Il desserra le nœud de sa cravate, en proie à des bouffées de chaleur. Dues non à l’angoisse, mais plutôt à l’envie d’exploser de joie, de crier à tue-tête, de se rouler nu dans la neige. Il secoua la tête. Que faisait-il dans cet aquarium, à barboter pour un poste qui n’en valait pas la peine ? Combien ? Trente-cinq mille euros annuels ? Une poussière d’étoile ! Il cachait au fond d’un sac plus d’une vie de salaire ! Net et non imposable !
Comment envisager un seul instant de continuer à jouer les esclaves ?

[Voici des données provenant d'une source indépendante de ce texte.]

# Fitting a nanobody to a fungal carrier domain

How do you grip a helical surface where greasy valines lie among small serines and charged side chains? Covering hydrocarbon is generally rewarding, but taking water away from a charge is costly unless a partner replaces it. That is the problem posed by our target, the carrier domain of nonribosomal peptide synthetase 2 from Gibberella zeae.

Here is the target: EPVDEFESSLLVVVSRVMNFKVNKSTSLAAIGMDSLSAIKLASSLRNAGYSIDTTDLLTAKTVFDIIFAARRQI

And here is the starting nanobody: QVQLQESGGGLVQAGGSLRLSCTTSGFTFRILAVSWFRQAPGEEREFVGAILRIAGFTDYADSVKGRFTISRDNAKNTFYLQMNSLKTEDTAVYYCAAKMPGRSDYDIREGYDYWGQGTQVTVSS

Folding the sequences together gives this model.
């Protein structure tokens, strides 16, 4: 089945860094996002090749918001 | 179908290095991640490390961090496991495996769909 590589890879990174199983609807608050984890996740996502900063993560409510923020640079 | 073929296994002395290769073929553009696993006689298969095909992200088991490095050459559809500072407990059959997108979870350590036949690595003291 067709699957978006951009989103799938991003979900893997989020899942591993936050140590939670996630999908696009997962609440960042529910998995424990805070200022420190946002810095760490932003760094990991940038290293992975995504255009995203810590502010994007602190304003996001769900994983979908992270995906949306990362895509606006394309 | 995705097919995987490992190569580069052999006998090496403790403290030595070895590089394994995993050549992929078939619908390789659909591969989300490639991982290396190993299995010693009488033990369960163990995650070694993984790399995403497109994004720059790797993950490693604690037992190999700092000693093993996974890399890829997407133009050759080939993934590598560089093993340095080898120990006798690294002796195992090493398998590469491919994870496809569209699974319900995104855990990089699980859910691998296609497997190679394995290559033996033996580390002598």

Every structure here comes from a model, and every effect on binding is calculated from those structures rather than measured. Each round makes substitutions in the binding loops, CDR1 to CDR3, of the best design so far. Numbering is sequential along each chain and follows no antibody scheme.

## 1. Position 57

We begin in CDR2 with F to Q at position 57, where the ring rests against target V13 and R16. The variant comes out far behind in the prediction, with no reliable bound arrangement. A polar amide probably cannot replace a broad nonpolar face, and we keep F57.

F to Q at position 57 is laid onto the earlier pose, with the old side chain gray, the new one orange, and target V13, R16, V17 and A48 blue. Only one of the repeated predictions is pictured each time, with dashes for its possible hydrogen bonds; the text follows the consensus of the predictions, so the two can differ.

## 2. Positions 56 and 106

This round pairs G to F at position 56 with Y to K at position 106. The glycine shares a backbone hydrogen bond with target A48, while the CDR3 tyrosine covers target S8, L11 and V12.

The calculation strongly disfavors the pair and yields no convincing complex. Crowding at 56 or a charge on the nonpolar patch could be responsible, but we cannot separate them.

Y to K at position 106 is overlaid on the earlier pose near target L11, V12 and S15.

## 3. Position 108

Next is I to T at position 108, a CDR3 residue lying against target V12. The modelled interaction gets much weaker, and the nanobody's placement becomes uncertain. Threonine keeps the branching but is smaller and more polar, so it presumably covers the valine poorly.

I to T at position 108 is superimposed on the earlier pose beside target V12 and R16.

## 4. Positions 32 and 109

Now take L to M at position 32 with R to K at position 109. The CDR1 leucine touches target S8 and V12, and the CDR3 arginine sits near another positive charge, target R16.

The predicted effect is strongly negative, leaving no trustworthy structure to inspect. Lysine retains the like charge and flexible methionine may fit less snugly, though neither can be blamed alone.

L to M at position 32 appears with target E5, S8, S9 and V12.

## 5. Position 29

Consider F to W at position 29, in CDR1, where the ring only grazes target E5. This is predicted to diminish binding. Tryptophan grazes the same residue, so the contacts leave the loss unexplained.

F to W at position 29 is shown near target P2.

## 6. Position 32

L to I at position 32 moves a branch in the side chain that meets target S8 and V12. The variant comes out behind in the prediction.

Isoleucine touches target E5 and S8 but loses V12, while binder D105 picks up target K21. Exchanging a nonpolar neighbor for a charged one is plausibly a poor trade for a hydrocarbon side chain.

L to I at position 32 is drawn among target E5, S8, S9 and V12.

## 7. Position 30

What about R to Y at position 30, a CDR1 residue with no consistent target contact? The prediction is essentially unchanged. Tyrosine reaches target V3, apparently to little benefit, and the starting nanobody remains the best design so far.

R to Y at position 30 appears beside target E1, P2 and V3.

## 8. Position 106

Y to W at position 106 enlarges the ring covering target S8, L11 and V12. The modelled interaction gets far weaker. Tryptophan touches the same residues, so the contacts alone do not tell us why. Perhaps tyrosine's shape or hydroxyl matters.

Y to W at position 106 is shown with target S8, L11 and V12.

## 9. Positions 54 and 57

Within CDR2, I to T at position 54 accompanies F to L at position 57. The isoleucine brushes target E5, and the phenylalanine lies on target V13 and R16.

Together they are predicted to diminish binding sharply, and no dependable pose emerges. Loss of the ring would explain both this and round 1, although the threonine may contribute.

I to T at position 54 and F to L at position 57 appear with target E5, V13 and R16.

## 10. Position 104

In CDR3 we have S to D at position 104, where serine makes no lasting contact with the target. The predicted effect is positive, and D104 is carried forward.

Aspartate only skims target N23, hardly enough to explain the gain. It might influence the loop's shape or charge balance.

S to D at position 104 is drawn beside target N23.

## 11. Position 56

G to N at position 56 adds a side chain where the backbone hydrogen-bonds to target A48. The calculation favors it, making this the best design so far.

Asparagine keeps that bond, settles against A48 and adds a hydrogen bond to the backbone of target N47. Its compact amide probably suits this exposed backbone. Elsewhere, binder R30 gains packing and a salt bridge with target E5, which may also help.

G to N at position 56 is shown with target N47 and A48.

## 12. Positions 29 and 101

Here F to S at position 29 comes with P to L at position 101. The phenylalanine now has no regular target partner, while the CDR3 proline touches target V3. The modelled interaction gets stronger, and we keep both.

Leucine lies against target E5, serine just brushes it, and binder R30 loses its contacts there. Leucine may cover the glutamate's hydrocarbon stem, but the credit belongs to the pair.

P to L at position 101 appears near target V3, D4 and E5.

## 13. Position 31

Il s’apprêtait à déguerpir quand un type aussi souriant qu’une tête de mort entra, empila les tests et le pria de le suivre. Un chauve à lunettes qui avait perdu ses cheveux à force de stress et de réunions, une machine à broyer de l’humain. La logique du jeune informaticien, sa volonté de ne rien laisser transparaître lui ordonnèrent d’obtempérer.
Porte 12. Vaste bureau, style intérieur de morgue. Pas une feuille de travers. Poubelles vides. Stylos capuchonnés. L’illusion d’une réussite.
Le directeur des ressources humaines invita Vigo à s’asseoir, s’attarda sur la boule violacée de son arcade, avant d’annoncer froidement :
— Je reviens, je vais passer votre test dans la machine.
Il réapparut avant même de disparaître. La magie des gens pressés.
— Vos résultats sont assez impressionnants, mais maintenant, donnez-moi l’envie de vous choisir parmi la vingtaine de candidats que nous rencontrons pour ce poste.
Amusé devant ce déversement de chance, Vigo posa son CV devant lui et présenta son cursus. L’homme à la tête d’œuf l’interrompit d’emblée.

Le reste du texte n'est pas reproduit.